Нам было очень страшно. Мы могли погибнуть не только под снегом, а еще и потому, что чуть подальше от того места, где мы спрыгнули с дороги в овраг начинался высокий железнодорожный мост.
Пришли мы в школу только к третьему уроку мокрые, испуганные. Рассказали учительнице про наши злоключения.
Она сочувственно сказала: «Идите, девочки, домой».
После этого случая нас перевели в Суоярвскую школу-интернат, и в плохую погоду, мы оставались там ночевать. Здание интерната стояло на горе, и прежде было тюрьмой, там на втором этаже были временно выделены две комнаты: одна для мальчиков, другая для девочек. Сильно разрушенное здание стояло в руинах. Все стены вокруг разрисованы. Это была бывшая финская территория, поэтому и тюрьма была видимо финская.
Нас поселили там временно, пока ремонтировалось другое здание, предназначенное для школы-интерната. В комнате девочек стояли железные койки. Туалет не работал. Оттуда шел отвратительный запах. Отопления не было, посреди комнаты стояла печка-буржуйка, которую мы сами топили. Всего нас там было десять девочек и несколько мальчиков. Кормили нас не в интернате, а в школе. В интернатской комнате был только большой жестяной чайник с кипятком. Мы старались все вместе ходить в школу и обратно, потому, что по одному – побаивались.
Среди нас в интернате жила девочка, внешне сильно отличавшаяся от всех, она была постарше, училась в шестом классе. У нее был крупный нос, темная косичка. Типичная еврейская девочка. Каждое утро она доставала из сумки маленькую стограммовую кружку, маленькую чайную ложку и маленькую банку с манной крупой. Девочка наливала в кружку кипяток из чайника и клала туда чайную ложку крупы. Ни у кого из нас ничего не было и мы с интересом наблюдали за ее действиями. Она выпивала или, если было слишком горячо, выхлебывала этот напиток маленькой ложечкой.
Мы с Ирой любили в школе-интернате ходить в библиотеку. Книг и газет там было мало. Зато на стене висела репродукция картины Ивана Крамского «Неизвестная», особенно она нравилась Ире. Нас завораживала таинственная красота, сквозящая в лице, одежде, осанке героини.
Однажды мы с Ирой выпросили у библиотекарей несколько старых газет и отправились на выходной домой. На следующий день у мамы был День рождения, и нас дома ждала большая тарелка с блинами, испеченными из натертой мороженой картошки. Нам тогда казалось, что вкуснее этого лакомства на свете ничего не бывает.
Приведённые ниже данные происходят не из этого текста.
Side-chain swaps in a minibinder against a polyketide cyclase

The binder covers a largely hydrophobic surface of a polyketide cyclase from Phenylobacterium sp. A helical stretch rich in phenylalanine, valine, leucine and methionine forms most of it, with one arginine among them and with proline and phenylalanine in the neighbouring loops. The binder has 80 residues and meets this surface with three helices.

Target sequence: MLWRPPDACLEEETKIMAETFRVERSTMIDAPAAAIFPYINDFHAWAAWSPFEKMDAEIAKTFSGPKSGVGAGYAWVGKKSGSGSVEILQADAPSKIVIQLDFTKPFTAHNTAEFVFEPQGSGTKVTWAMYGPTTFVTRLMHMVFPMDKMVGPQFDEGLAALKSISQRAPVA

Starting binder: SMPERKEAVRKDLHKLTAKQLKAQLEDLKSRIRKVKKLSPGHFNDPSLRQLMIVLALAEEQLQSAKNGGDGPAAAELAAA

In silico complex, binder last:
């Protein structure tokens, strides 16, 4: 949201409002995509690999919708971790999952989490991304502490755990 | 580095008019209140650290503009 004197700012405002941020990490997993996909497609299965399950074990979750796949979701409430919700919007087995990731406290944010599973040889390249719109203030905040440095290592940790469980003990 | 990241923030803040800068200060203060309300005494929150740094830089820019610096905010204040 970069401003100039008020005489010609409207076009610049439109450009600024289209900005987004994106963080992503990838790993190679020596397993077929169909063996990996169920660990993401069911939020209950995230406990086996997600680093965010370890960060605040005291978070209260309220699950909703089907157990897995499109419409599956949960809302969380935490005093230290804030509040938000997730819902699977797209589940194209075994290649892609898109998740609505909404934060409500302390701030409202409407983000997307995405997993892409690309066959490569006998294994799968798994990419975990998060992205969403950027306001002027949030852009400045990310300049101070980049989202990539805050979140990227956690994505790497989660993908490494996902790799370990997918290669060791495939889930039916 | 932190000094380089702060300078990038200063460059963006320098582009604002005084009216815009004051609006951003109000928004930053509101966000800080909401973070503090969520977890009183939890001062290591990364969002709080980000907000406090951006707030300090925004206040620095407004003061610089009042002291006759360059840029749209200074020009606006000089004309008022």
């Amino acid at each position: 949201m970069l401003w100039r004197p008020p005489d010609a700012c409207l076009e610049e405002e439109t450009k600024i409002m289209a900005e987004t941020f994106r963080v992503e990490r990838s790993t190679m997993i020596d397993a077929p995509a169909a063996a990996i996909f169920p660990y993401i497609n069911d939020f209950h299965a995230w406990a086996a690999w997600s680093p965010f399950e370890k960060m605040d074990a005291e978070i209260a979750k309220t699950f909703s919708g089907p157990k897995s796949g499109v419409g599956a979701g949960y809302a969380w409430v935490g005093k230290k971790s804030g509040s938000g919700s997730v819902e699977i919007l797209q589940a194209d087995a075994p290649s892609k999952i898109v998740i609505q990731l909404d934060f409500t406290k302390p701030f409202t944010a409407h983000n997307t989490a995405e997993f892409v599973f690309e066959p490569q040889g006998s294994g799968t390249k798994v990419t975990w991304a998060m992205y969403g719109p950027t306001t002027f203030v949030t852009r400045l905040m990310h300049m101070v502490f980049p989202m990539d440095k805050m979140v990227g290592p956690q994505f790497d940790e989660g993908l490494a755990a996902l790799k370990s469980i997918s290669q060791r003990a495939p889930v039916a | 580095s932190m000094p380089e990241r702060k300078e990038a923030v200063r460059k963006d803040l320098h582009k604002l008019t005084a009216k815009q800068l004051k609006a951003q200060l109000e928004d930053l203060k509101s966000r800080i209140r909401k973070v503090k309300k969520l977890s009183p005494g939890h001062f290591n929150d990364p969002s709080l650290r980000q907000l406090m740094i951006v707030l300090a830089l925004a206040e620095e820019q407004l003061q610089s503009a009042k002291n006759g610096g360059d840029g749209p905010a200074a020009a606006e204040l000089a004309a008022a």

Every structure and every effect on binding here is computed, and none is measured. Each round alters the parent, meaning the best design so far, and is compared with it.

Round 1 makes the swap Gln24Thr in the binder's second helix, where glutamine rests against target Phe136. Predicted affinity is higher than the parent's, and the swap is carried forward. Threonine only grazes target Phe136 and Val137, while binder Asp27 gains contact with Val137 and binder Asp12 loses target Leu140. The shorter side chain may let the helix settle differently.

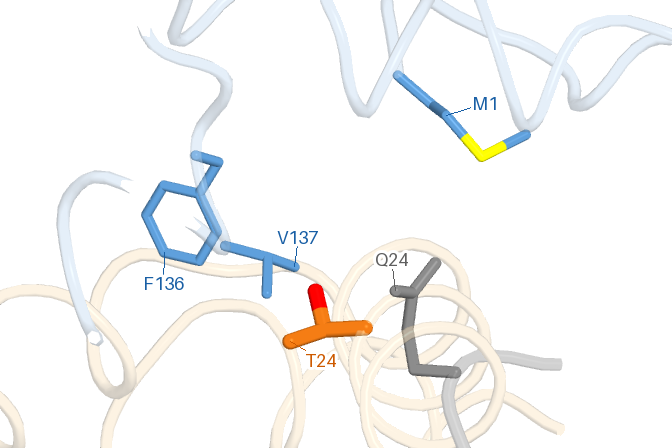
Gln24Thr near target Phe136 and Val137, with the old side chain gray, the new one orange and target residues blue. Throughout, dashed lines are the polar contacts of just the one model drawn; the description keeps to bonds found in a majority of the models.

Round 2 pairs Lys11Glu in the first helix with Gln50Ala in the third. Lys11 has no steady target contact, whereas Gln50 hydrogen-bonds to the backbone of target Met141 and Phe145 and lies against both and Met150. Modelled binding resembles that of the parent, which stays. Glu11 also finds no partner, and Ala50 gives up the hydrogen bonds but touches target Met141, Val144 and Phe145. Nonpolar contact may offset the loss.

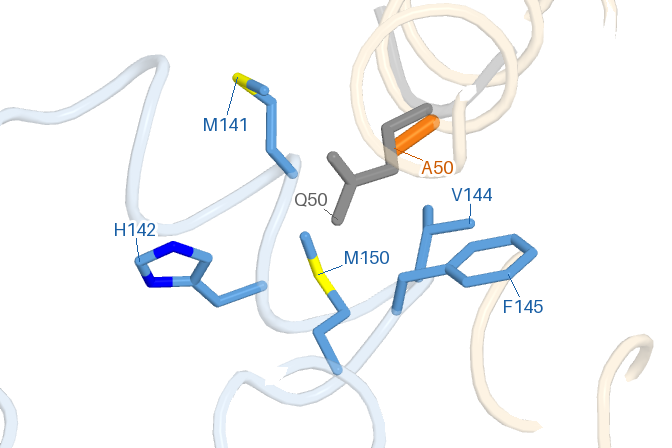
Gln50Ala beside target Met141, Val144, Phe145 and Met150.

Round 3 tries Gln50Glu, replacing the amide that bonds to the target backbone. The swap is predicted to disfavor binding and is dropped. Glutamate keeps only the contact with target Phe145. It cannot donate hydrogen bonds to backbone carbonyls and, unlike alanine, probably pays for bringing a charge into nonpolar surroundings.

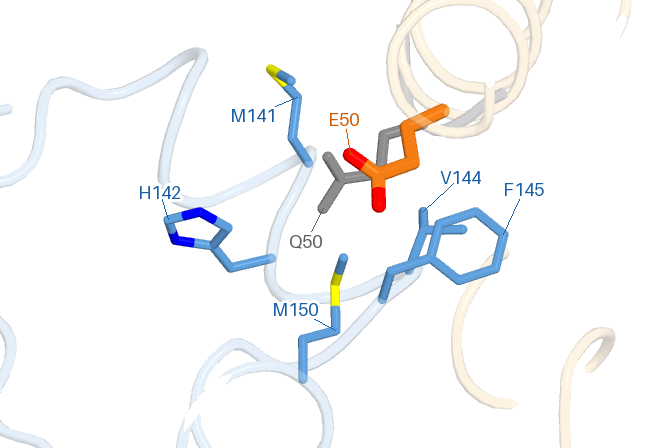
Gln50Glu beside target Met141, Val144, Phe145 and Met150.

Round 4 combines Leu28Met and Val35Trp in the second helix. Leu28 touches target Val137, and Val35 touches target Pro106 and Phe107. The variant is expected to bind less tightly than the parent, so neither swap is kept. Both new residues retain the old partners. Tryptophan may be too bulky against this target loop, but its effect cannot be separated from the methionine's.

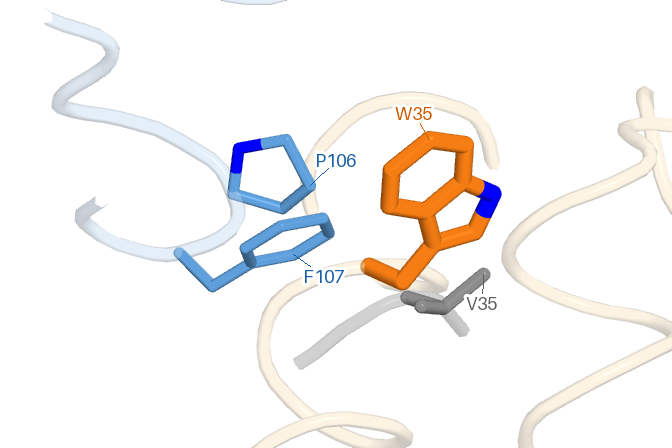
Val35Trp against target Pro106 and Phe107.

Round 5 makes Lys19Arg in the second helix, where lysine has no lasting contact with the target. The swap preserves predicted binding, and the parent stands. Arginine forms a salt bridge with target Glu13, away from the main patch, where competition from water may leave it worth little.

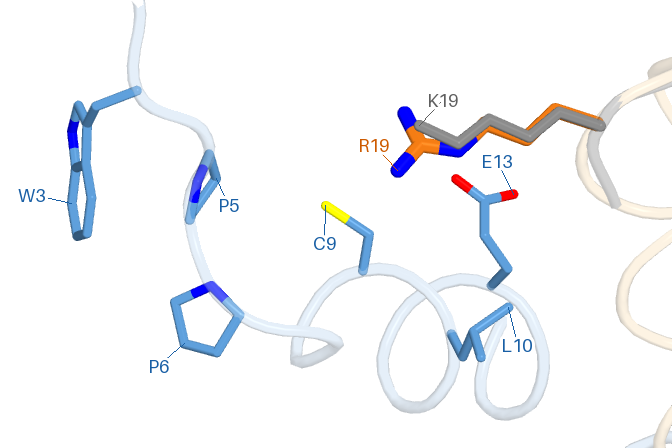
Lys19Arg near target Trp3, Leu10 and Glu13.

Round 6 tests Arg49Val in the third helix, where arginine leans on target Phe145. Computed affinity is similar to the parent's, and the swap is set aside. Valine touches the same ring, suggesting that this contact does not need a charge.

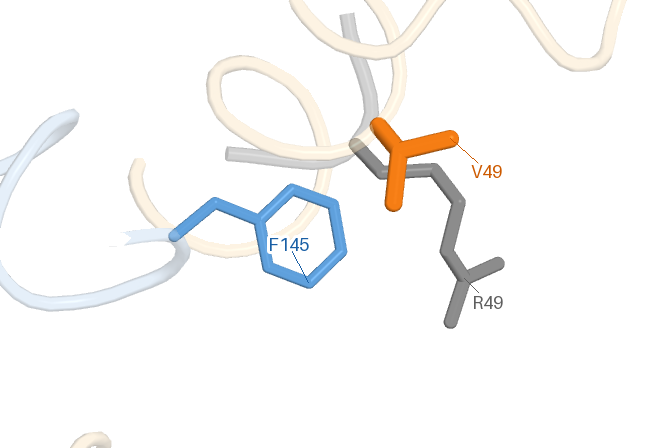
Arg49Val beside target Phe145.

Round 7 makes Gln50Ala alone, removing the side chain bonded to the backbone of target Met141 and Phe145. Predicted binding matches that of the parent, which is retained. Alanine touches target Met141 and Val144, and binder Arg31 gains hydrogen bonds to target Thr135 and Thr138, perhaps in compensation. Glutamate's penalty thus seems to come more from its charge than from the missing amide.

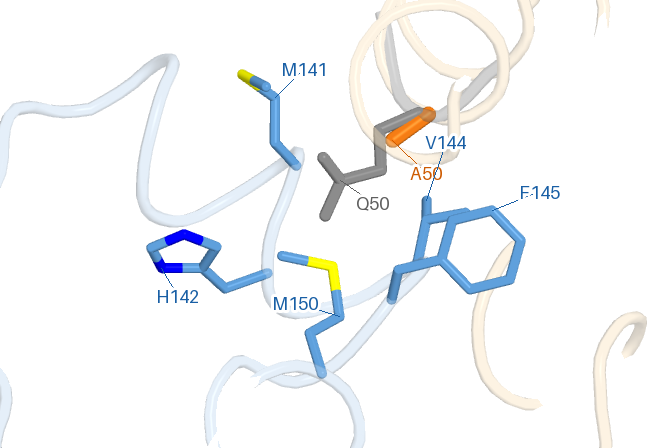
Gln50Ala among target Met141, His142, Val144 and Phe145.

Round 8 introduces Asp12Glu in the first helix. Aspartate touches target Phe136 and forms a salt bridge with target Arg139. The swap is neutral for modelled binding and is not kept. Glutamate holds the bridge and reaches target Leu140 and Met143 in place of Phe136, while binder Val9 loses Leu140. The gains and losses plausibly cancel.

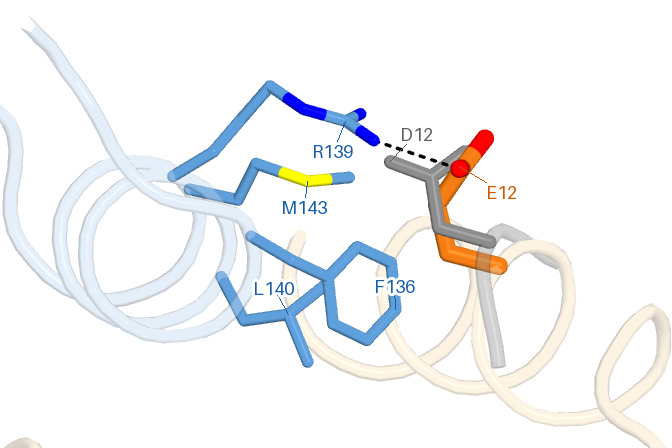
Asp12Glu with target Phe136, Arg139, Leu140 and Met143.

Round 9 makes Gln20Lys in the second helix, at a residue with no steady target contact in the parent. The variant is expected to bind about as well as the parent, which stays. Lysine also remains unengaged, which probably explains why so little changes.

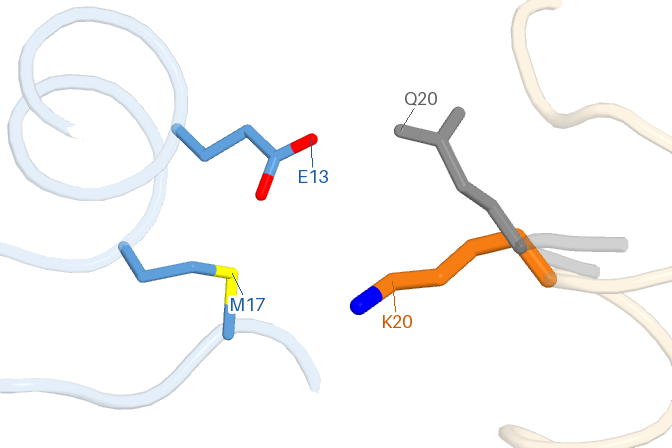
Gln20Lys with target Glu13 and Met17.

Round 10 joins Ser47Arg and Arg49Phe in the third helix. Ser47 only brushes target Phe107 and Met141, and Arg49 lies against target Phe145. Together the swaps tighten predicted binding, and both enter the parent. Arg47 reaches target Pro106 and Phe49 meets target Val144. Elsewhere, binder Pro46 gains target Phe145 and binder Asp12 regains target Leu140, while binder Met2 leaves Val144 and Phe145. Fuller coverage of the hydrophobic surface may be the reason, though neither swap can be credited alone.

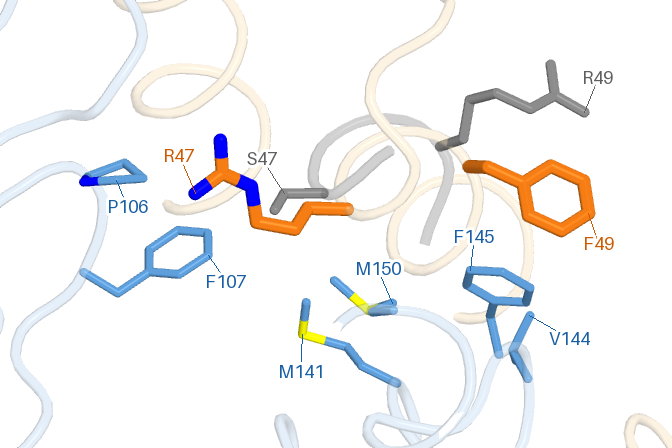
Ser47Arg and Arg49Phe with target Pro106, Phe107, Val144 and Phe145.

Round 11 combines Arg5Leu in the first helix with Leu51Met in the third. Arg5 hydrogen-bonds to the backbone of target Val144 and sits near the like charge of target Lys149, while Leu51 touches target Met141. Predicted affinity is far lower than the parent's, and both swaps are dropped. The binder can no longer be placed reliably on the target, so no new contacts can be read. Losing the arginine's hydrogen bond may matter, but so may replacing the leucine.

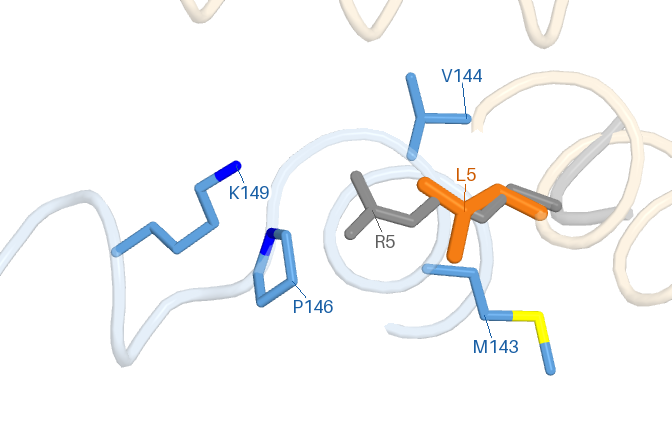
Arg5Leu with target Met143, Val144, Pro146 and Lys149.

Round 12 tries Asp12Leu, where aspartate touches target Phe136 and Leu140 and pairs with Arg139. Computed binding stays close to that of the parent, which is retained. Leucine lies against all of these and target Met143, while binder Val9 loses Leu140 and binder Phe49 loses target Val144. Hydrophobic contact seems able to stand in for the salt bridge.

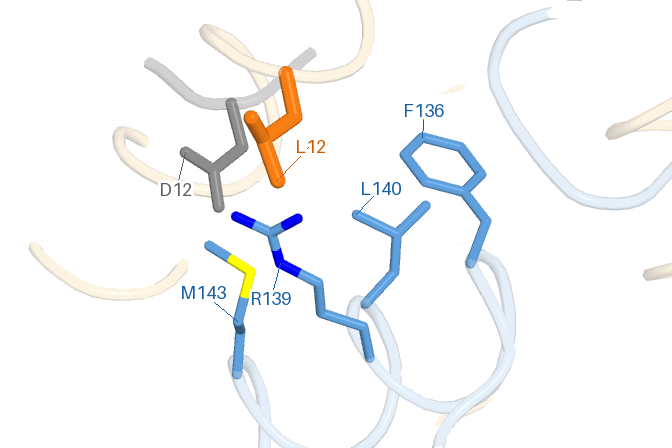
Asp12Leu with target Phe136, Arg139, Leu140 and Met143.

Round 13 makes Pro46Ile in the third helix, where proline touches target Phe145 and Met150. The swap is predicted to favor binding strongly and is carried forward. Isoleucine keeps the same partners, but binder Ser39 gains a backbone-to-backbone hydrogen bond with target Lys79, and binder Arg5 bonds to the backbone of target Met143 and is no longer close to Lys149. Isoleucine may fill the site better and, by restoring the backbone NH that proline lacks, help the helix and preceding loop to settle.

Дома Ира посидела тихонько в углу, порисовала и создала несколько картин, настоящих произведений искусства. На газете простым карандашом была очень похоже нарисована Неизвестная и серый кот на большом пне. Кот был настоящий, он частенько подходил к нашему дому и мы не раз видели, как он сидел на пне, греясь на солнышке.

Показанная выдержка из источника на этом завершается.